ACTIVITY - In the data that follows, find the line with "L100T, with no"; transcribe it, every later line up to the one with "I31V, with no", and that line as well, exactly and with no others.

EXERCISE MATERIALS -
________________
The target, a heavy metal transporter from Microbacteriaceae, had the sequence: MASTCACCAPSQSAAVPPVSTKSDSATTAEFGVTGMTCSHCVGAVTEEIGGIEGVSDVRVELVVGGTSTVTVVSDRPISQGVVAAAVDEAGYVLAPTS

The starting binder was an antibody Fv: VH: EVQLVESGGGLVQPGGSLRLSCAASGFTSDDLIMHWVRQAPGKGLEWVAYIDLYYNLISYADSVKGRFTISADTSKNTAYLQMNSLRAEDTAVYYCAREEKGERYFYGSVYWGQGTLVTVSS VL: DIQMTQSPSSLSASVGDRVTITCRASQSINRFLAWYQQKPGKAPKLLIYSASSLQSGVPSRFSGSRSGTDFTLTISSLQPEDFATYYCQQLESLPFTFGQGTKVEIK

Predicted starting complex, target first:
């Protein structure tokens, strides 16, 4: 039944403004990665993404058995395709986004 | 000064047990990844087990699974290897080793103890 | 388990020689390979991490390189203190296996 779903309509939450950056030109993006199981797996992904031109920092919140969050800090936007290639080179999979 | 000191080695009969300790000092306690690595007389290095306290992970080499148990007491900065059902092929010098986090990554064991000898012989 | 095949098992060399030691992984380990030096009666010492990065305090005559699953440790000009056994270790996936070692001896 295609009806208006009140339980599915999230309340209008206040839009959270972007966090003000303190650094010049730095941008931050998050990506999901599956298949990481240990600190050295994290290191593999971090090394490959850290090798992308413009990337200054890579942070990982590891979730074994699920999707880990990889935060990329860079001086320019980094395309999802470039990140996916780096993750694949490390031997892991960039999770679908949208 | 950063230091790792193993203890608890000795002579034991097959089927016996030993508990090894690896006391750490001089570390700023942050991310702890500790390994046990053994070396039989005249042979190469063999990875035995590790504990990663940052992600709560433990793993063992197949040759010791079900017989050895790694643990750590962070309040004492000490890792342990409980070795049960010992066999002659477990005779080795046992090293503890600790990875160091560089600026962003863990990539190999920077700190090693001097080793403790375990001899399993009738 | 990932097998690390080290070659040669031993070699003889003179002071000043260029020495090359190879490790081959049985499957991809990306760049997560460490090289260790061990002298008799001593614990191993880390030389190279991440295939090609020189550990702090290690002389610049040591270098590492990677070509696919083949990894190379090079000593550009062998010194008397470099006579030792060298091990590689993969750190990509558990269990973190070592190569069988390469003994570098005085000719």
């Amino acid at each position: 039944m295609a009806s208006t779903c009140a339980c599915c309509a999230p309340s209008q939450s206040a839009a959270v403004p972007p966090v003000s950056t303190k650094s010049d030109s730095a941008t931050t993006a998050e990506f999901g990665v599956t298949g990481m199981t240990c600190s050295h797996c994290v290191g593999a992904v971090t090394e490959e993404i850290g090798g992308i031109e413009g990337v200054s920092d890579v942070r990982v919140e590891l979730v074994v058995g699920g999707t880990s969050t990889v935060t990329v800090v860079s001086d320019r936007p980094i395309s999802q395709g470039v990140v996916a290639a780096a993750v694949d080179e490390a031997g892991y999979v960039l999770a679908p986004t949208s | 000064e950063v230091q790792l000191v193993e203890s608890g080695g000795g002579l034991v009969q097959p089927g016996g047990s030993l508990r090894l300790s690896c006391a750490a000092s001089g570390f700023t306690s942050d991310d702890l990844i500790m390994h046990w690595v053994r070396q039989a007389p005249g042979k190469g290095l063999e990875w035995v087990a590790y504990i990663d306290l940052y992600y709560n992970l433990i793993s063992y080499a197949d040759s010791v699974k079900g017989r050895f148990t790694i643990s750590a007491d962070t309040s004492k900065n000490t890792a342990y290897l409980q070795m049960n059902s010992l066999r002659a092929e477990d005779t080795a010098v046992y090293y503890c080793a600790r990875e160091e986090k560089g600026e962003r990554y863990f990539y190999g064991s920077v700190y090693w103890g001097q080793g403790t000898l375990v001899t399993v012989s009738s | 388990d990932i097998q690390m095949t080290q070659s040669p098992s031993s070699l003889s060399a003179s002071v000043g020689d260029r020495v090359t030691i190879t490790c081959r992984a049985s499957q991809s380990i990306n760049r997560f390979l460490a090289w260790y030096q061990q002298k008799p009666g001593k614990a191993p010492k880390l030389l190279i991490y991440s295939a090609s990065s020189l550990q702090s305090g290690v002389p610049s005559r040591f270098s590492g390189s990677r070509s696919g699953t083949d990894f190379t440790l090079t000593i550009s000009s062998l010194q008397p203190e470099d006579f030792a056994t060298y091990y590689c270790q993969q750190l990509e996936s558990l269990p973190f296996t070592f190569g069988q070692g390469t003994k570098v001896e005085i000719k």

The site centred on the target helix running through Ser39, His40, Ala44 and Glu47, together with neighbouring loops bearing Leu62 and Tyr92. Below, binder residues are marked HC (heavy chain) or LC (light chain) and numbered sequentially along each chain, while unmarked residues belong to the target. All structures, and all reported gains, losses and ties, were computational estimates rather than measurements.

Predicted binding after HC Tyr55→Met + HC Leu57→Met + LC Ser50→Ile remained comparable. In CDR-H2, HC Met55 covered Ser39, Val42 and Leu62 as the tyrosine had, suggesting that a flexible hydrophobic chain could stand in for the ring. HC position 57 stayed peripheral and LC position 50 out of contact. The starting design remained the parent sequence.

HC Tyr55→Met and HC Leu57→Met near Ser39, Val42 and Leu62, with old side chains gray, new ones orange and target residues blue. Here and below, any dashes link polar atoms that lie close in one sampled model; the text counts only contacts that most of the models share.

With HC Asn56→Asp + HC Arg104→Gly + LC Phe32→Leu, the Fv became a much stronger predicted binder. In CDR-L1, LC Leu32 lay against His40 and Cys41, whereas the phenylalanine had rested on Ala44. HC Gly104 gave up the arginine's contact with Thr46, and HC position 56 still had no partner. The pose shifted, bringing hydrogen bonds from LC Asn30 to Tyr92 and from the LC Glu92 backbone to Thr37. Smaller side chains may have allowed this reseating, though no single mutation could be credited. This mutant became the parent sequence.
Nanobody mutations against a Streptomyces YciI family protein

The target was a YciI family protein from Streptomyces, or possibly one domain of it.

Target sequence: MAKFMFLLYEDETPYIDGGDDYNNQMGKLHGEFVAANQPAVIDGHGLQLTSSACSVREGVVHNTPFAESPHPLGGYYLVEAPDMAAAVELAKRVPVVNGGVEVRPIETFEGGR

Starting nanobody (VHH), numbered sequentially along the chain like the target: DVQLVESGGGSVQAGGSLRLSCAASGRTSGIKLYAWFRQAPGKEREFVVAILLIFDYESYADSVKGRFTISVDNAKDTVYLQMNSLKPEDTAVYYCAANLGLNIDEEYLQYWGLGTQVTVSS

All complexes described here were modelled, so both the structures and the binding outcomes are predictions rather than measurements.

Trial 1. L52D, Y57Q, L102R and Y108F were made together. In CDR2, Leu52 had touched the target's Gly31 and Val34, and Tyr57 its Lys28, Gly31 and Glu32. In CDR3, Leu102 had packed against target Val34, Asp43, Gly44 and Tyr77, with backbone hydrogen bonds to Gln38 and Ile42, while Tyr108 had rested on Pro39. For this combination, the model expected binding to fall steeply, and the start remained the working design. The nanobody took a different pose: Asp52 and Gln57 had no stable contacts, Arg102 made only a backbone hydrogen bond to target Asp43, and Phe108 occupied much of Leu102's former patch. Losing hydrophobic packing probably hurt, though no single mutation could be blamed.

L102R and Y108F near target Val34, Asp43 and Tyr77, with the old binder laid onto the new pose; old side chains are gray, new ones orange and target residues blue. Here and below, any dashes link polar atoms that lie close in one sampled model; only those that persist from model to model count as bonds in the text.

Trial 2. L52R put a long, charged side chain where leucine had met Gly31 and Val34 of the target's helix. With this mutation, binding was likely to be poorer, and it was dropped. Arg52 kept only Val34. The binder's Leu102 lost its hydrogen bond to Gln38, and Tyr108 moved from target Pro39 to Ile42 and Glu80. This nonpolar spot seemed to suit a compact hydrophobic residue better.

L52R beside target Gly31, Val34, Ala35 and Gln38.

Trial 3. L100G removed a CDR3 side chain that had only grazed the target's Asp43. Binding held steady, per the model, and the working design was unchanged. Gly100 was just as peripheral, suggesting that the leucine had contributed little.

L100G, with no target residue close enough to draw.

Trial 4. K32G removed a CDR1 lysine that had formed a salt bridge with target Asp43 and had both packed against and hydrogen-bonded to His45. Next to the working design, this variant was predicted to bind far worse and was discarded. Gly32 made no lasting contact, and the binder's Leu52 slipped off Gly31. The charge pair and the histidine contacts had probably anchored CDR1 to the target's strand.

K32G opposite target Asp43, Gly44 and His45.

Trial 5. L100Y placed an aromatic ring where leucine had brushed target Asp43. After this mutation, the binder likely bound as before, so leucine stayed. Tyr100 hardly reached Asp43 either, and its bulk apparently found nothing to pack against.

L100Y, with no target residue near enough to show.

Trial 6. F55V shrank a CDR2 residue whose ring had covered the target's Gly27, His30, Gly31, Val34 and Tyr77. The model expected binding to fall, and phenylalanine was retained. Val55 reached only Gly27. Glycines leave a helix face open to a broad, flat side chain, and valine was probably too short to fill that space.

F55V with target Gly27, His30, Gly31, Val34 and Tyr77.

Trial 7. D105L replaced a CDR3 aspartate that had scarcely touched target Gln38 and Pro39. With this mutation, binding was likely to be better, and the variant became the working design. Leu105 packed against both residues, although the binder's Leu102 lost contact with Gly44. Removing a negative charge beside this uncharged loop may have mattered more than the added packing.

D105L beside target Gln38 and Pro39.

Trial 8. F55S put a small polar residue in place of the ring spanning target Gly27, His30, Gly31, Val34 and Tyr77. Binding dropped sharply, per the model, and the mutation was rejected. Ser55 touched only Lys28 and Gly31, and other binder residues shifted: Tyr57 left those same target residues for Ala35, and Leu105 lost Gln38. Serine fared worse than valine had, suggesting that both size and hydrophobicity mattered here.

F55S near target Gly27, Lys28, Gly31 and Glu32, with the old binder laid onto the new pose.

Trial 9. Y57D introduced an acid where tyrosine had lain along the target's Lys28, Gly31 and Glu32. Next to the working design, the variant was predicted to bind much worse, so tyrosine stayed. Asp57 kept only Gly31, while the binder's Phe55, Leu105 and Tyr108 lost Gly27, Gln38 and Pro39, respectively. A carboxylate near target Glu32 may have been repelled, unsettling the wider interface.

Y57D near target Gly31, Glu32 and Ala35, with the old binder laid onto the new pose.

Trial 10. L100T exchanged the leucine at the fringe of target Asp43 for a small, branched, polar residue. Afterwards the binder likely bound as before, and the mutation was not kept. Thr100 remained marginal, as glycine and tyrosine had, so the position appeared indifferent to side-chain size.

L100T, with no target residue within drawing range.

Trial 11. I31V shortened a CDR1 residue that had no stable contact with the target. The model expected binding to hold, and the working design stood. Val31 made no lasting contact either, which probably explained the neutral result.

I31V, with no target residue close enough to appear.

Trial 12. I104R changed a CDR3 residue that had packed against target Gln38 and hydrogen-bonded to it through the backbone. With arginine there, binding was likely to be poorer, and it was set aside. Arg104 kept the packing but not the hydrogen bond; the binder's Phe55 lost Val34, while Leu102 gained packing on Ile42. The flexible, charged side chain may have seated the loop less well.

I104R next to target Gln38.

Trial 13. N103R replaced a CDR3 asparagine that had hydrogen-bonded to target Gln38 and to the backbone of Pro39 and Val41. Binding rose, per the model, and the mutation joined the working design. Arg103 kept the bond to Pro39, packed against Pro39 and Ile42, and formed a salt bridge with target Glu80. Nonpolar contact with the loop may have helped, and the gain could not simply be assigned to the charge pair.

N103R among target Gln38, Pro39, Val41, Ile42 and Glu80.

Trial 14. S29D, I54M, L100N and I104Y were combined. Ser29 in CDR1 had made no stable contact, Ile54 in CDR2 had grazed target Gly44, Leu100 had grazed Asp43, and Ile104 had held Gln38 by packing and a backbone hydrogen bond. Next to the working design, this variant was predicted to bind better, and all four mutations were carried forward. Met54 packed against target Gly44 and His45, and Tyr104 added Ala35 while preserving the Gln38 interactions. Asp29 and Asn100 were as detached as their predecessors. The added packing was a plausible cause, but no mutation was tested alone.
________________
PROBLEM SOLUTION -
L100T, with no target residue within drawing range.

Trial 11. I31V shortened a CDR1 residue that had no stable contact with the target. The model expected binding to hold, and the working design stood. Val31 made no lasting contact either, which probably explained the neutral result.

I31V, with no target residue close enough to appear.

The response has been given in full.